#### Action item:
Of all the lines below, output only those starting at the one with "What do Y38→R" and ending at the one with "How does F63→L + N75→W fare?", both ends included, exactly as written.

--- START ---

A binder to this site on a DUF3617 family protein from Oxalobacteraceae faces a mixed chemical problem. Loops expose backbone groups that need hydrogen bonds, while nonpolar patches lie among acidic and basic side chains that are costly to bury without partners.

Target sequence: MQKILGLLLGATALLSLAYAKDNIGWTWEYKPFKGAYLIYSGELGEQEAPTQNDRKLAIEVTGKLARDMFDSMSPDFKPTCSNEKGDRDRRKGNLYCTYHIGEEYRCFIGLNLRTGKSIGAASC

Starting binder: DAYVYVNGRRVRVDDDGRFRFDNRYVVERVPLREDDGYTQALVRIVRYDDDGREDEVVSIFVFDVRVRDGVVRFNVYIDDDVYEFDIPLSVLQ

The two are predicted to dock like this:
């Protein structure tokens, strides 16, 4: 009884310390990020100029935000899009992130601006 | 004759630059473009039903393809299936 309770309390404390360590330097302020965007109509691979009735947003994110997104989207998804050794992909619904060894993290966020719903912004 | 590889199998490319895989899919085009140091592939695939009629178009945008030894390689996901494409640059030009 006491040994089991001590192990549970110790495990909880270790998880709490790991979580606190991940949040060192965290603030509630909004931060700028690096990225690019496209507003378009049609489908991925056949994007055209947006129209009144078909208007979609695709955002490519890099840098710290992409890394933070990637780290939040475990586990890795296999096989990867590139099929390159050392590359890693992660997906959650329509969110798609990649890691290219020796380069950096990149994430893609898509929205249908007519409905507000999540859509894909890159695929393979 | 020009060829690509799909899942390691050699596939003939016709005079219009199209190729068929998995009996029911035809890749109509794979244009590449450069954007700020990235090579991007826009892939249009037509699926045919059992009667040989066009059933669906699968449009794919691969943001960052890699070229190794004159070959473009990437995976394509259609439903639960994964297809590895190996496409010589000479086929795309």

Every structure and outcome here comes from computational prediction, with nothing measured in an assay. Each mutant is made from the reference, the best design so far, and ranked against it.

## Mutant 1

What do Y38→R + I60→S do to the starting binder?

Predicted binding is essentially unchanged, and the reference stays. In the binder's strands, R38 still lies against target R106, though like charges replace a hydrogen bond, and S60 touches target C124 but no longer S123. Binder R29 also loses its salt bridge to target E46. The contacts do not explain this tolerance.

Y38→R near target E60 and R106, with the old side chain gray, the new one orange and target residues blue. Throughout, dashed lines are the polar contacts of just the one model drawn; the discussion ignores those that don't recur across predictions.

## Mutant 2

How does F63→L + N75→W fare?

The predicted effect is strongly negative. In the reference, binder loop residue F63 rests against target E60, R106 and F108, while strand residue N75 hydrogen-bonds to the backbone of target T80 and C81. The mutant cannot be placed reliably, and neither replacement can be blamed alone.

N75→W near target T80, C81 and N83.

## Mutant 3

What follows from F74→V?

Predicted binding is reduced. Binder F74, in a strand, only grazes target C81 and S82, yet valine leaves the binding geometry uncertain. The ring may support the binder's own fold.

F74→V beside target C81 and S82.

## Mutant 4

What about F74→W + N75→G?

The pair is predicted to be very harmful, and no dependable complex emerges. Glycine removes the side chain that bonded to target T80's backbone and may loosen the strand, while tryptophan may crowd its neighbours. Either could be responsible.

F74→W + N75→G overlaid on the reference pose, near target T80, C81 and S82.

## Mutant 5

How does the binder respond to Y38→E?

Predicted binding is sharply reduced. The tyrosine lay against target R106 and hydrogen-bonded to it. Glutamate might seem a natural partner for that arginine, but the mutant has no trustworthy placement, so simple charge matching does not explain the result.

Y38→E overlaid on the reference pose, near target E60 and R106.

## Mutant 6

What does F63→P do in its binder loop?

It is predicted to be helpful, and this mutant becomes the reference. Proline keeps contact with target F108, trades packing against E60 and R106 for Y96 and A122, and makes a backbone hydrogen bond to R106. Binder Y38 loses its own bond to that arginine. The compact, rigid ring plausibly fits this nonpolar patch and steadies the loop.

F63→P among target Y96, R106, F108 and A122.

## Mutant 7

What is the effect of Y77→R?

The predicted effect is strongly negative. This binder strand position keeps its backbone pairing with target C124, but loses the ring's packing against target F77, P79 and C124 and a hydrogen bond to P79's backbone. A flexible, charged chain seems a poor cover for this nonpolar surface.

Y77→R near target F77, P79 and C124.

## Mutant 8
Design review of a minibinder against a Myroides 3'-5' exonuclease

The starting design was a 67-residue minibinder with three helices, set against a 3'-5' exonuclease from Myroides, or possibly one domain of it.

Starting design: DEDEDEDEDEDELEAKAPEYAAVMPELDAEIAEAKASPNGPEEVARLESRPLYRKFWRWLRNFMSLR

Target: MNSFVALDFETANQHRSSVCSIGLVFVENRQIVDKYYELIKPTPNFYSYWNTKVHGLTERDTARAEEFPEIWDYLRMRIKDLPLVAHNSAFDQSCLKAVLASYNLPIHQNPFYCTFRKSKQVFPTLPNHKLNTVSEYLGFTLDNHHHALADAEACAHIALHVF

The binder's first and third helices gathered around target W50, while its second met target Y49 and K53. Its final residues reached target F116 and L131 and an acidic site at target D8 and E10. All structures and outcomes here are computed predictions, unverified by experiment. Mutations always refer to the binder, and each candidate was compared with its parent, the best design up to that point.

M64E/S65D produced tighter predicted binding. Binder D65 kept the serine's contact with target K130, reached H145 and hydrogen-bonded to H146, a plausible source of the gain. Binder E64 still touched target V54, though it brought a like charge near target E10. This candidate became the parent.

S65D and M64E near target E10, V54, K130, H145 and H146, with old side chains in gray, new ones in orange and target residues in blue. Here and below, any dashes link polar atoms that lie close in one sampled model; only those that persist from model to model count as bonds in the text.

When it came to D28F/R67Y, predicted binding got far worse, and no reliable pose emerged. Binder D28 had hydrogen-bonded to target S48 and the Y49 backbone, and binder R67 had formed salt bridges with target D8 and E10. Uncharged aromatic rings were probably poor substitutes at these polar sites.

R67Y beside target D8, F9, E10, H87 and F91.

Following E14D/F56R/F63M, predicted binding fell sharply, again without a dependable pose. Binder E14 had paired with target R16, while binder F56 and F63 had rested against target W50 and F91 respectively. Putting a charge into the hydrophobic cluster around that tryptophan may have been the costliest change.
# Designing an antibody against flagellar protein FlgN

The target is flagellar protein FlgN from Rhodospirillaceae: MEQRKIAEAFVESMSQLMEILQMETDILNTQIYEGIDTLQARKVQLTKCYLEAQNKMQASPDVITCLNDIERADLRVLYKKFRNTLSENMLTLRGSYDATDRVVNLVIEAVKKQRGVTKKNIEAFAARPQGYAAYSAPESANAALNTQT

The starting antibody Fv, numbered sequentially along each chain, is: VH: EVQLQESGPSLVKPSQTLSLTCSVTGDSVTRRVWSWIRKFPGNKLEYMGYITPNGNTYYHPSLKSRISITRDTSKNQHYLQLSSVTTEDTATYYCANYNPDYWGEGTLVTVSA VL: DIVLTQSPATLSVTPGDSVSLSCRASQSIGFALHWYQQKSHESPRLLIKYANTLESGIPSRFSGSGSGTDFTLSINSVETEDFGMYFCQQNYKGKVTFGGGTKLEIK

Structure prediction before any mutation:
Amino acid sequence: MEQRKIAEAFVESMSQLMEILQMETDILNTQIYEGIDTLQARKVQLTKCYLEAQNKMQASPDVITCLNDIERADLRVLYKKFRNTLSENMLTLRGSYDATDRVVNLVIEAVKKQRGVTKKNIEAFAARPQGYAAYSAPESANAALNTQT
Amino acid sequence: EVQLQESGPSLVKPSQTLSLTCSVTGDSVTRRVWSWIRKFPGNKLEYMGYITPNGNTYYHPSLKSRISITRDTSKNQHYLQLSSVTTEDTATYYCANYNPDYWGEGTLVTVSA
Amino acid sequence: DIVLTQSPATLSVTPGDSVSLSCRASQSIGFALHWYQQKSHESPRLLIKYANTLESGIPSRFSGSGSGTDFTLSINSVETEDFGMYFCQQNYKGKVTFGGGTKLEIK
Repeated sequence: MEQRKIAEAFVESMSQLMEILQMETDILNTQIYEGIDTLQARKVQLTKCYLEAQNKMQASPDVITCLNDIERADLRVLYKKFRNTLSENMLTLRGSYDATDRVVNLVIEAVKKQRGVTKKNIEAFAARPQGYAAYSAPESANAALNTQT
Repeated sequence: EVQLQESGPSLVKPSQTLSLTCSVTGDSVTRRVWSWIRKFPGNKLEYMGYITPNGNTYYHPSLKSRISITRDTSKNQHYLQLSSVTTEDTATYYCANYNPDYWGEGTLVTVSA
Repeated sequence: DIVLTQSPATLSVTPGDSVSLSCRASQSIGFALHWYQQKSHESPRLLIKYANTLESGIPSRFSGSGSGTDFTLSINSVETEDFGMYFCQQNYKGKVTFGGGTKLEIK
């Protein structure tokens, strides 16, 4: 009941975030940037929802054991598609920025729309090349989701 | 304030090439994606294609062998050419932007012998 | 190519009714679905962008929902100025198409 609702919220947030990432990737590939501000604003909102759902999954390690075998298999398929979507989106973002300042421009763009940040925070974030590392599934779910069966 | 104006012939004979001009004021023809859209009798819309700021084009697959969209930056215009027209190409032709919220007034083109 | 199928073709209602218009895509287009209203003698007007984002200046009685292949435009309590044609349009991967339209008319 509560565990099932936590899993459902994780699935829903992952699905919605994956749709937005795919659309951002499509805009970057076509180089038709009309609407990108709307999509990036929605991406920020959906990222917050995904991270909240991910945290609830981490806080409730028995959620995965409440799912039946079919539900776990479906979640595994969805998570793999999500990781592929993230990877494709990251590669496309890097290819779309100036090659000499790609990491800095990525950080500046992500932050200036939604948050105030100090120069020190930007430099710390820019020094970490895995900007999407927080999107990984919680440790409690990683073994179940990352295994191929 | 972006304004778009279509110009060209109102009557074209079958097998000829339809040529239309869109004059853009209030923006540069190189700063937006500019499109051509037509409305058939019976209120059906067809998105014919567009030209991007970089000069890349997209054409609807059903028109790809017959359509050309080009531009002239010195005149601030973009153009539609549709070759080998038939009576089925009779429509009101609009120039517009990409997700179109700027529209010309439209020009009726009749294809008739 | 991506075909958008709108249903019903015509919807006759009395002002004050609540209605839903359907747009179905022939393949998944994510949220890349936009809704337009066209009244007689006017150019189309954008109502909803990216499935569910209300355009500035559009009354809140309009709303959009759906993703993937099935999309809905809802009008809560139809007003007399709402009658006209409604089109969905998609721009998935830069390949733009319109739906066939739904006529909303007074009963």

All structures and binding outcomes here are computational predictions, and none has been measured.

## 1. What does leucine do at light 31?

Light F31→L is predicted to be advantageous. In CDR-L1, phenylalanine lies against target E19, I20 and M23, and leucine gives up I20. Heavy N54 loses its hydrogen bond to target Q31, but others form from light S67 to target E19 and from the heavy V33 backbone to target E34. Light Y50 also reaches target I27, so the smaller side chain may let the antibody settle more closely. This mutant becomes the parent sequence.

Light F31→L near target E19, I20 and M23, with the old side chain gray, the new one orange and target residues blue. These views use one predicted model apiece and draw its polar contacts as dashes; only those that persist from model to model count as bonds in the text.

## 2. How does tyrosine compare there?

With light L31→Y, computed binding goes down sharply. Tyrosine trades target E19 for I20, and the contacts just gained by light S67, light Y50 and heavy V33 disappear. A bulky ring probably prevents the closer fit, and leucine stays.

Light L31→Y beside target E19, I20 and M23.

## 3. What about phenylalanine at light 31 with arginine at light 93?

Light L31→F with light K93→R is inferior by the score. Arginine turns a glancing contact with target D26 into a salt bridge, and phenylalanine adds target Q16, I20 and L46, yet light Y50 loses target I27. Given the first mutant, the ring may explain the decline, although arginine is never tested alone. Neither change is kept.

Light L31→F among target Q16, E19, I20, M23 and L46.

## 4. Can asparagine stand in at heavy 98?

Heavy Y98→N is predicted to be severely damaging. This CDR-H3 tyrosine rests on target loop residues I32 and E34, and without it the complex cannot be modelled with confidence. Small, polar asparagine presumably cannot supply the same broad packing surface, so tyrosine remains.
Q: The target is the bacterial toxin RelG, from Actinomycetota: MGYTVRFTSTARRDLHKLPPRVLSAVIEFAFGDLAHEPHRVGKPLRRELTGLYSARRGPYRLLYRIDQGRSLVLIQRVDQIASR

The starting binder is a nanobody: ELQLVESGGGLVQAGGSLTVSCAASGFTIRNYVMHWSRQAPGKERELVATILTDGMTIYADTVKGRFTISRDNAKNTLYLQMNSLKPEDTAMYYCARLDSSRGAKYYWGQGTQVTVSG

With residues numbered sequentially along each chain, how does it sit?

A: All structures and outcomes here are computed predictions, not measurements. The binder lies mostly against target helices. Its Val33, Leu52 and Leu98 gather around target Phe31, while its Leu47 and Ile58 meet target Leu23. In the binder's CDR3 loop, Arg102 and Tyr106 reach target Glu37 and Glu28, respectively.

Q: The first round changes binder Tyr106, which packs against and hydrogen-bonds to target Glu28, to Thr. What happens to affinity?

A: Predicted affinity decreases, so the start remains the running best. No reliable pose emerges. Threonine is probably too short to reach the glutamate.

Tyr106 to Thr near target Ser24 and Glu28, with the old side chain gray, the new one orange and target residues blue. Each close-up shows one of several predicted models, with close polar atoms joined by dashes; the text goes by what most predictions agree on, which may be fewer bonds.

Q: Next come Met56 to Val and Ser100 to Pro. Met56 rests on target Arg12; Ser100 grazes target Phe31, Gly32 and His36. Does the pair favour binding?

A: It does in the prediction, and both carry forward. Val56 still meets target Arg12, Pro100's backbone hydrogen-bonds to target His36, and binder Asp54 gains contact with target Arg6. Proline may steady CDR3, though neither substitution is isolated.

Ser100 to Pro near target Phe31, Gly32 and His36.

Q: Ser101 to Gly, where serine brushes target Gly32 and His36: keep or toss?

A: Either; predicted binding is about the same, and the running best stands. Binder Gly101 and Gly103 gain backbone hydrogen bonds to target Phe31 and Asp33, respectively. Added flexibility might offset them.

--- END ---

#### The answer:
What do Y38→R + I60→S do to the starting binder?

Predicted binding is essentially unchanged, and the reference stays. In the binder's strands, R38 still lies against target R106, though like charges replace a hydrogen bond, and S60 touches target C124 but no longer S123. Binder R29 also loses its salt bridge to target E46. The contacts do not explain this tolerance.

Y38→R near target E60 and R106, with the old side chain gray, the new one orange and target residues blue. Throughout, dashed lines are the polar contacts of just the one model drawn; the discussion ignores those that don't recur across predictions.

## Mutant 2

How does F63→L + N75→W fare?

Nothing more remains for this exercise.